Мы гуляли по набережной, я рассказывала бабушке все то, что поняла, слушая Андреева, читая политические посты в Интернете. Она спорила со мной, но не слишком, больше слушала и кивала. Я удивлялась такой метаморфозе, произошедшей с моей бабушкой, но человек, оказывается, в любом возрасте может меняться, даже в таком солидном. Мысли и представления его могут меняться, самая же суть – вряд ли. Хотя что считать сутью? Мои мысли – разве это не моя суть? А если мои мысли – это мысли Андреева, которые оказались мне так близки, что стали моими? Что тогда я такое? Отражение Андреева? А он и не догадывается об этом…
На обратном пути в Москву я читала «Воскресенье» Толстого, удивляясь, как подробно, зримо он описывал всё вообще. Если читать медленно и вдумчиво, не перелистывая страницы в поисках того, что сказала, путаясь в словах и краснея, Катюша Маслова и как посмотрела на Нехлюдова, то можно читать это очень долго. Наверное, так и нужно делать, но, к сожалению, наша программа только по русской классической литературе такова, что медленно и вдумчиво я ее буду читать года три, а мне нужно все сдавать в июне. И еще философия, история театра и кино. Нужно смотреть фильмы, некоторые совсем устаревшие.
Искусство кино – молодое и удивительно быстро устаревающее. Что-то снятое в начале двадцатого века смотреть можно, например фильмы Чаплина или Эйзенштейна и даже некоторые комедии Александрова, если знать, что это просто мечта о жизни, которая никогда не наступила. А что-то даже из фильмов шестидесятых и семидесятых годов уже безнадежно устарело. Но это считается «классикой кино», поэтому приходится мучительно вталкивать в себя чужие странные миры, чужие фантазии, больше похожие на горячечный бред. Стоит ли смотреть три часа «Сладкую жизнь» Феллини? Зачем? Чтобы понять, как и чем жила бессмысленная, беспринципная, ни к чему не годная верхушка итальянского общества? Я так и сказала на семинаре.
Наша молодая преподавательница, лишь лет на десять старше нас, очень рассердилась, слов в поддержку «Сладкой жизни» не нашла и заставила смотреть самые эпатажные, снятые уже в новом тысячелетии, настоящие фильмы 21+, которые можно смотреть только взрослому человеку с устойчивой психикой, где, кроме сцен кровавого насилия, секса и извращений, были еще только титры. Она объяснила, посмеиваясь, что культуру надо знать такой, какая она есть, а не придумывать себе эфемерные идеалы. И я в который раз стала сомневаться, что факультет, выбранный мной, имеет право находиться в списке факультетов Московского университета, где по-хорошему должны быть только научные факультеты.

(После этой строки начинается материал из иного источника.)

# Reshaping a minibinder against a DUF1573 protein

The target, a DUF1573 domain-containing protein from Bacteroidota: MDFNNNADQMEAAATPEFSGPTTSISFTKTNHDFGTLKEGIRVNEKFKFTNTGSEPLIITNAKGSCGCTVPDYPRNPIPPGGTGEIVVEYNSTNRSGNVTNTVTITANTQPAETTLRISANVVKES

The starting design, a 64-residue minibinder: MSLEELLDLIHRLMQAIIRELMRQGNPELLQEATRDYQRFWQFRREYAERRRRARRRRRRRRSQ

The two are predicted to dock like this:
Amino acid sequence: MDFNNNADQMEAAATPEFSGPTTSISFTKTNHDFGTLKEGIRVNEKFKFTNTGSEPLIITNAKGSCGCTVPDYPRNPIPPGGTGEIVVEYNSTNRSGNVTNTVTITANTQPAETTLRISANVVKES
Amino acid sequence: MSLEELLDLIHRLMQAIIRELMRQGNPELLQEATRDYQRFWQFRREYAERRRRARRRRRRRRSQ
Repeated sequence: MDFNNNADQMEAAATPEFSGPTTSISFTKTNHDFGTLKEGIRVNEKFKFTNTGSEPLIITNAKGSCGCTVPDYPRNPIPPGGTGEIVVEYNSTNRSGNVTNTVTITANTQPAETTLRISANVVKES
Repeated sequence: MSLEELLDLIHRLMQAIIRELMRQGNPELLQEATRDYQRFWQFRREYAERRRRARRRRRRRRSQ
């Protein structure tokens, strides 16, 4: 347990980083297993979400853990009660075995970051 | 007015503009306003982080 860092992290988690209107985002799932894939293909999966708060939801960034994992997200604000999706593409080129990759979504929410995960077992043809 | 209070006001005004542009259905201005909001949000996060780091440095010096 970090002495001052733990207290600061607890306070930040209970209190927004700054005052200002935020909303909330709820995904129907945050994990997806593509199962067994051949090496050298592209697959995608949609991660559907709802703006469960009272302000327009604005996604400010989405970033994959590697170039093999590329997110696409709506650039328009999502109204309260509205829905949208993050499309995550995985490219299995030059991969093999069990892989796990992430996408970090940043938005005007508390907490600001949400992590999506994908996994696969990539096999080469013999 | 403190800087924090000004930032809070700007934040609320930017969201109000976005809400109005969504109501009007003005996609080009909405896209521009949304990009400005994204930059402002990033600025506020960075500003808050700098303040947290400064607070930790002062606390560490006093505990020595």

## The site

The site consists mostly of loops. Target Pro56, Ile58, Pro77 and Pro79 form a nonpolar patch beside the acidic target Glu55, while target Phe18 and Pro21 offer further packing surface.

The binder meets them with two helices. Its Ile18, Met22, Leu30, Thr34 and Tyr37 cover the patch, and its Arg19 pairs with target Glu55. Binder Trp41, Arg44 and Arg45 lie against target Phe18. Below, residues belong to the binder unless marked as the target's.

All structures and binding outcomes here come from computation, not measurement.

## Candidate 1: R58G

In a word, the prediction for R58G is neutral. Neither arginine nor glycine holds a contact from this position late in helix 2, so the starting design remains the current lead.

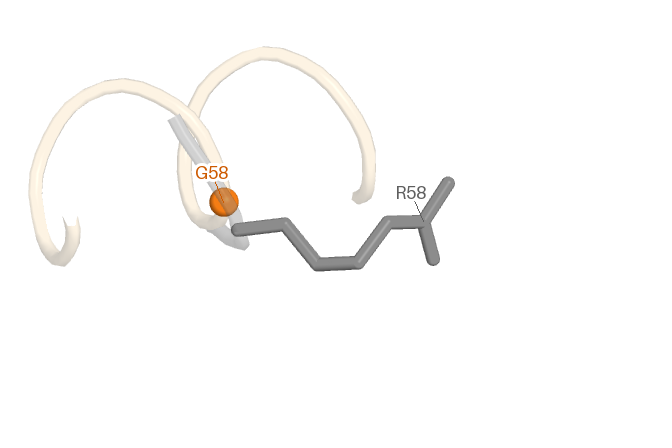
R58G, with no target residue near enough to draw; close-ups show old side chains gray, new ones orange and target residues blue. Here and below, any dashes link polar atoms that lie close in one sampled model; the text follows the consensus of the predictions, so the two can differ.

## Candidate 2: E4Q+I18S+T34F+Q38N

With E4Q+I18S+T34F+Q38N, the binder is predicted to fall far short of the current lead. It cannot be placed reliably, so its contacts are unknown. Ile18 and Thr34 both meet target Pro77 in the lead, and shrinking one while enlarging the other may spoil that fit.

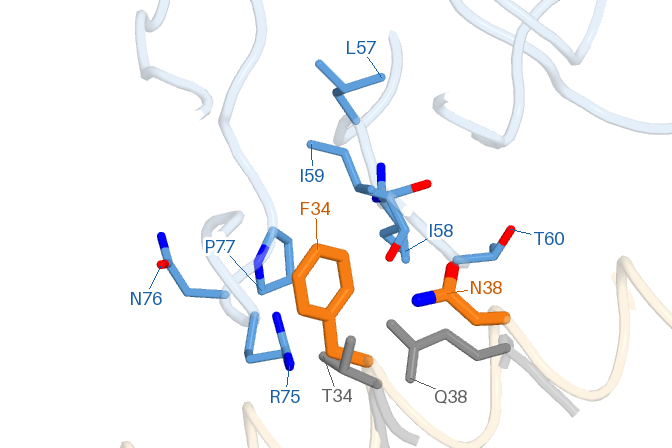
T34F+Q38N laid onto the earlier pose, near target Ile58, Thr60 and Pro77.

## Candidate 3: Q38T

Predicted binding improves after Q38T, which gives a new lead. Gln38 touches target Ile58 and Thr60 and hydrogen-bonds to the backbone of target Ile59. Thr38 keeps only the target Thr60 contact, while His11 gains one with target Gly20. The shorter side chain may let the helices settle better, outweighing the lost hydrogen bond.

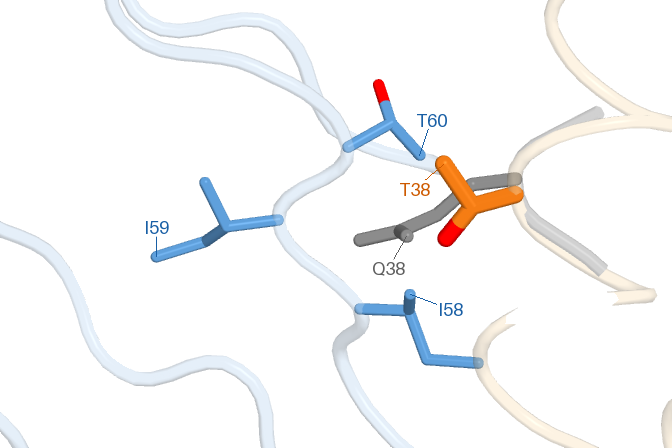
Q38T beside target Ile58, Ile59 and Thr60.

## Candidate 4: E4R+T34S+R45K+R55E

По академическим предметам у нас есть такие преподаватели, которые для меня и означают Университет, вот так, именно с большой буквы. Скромные, просто и аккуратно одетые, истинно интеллигентные, в самом хорошем смысле этого слова, глубоко знающие и любящие свой предмет. В столовой, где мы обедаем, у них отдельный зал. Не знаю, что им там готовят и сколько это стоит, но однажды там выключили свет, и профессора и доценты обедали вместе с нами. Я видела их полупустые подносы, кто-то ел, оказывается, принесенное из дома, кто-то брал лишь чай и несколько кусков хлеба, за который тоже нужно платить.